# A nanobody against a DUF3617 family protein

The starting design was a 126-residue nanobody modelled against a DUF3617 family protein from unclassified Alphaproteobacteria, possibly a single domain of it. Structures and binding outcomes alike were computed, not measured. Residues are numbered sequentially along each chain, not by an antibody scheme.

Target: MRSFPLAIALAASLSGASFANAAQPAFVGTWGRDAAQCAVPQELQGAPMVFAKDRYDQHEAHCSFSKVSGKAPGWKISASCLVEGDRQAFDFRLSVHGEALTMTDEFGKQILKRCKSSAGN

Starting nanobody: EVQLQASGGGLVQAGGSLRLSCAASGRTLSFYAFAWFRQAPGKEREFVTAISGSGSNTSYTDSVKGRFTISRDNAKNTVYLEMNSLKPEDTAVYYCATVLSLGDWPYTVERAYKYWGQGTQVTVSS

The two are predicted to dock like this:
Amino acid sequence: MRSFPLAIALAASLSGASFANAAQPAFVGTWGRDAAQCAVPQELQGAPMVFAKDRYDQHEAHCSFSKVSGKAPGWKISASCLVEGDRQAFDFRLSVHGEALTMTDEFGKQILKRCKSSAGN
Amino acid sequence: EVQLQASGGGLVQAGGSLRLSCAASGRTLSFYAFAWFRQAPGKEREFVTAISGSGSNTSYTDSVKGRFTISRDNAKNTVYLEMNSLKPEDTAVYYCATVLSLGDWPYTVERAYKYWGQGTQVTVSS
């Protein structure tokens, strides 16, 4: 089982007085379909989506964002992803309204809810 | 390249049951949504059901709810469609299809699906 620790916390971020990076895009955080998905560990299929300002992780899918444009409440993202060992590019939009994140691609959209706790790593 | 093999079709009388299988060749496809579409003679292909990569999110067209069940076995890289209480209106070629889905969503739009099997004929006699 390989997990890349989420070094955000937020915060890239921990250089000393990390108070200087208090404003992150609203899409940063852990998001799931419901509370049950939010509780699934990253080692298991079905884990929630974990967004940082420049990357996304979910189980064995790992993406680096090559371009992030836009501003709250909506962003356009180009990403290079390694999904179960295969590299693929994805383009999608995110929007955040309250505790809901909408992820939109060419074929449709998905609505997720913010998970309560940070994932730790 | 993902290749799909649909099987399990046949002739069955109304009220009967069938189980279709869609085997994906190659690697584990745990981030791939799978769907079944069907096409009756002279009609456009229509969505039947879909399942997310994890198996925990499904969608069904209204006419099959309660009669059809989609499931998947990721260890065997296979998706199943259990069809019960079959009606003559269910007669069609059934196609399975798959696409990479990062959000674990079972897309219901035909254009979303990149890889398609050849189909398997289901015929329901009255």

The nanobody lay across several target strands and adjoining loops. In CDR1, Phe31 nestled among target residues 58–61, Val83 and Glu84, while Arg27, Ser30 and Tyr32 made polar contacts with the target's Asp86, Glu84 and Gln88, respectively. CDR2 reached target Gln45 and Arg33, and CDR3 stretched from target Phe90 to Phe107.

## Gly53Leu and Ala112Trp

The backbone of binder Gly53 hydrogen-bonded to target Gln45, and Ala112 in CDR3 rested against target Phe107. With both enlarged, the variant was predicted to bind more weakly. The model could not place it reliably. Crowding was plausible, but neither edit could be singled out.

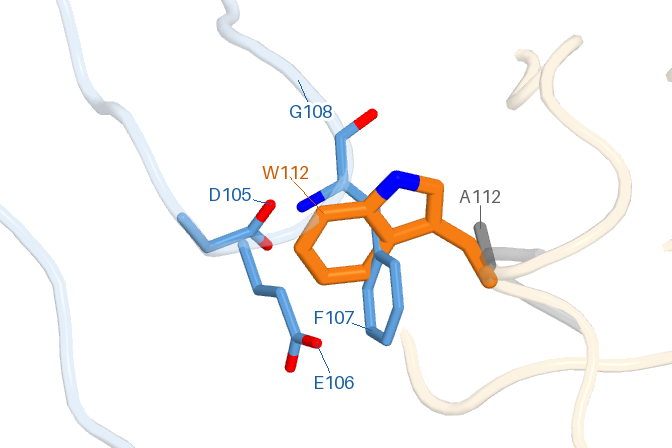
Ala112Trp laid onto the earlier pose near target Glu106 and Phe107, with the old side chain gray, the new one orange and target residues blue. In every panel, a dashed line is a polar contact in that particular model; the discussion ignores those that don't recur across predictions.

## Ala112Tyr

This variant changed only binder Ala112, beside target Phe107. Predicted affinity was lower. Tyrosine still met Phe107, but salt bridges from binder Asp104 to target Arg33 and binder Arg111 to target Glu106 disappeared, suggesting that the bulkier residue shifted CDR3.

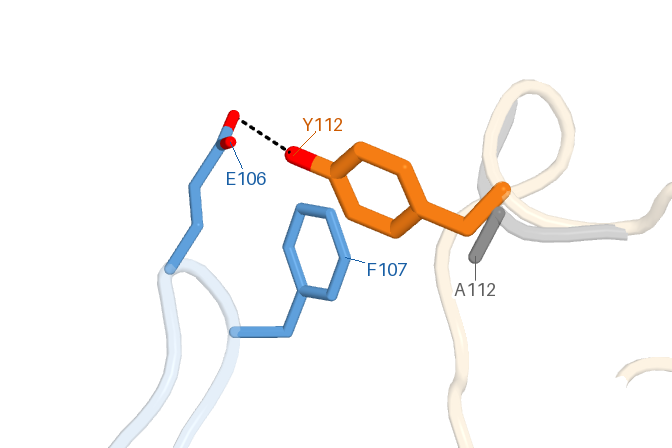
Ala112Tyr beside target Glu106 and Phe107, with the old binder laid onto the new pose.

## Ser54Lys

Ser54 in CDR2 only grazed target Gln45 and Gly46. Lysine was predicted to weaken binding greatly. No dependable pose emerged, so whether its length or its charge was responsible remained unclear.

※ ※ ※

▸ WORK ITEM
Write out only the lines that run from the line containing "## Ala112Tyr" through the line containing "This variant changed", both included, exactly as they appear above.

▸ TASK OUTPUT
## Ala112Tyr

This variant changed only binder Ala112, beside target Phe107. Predicted affinity was lower. Tyrosine still met Phe107, but salt bridges from binder Asp104 to target Arg33 and binder Arg111 to target Glu106 disappeared, suggesting that the bulkier residue shifted CDR3.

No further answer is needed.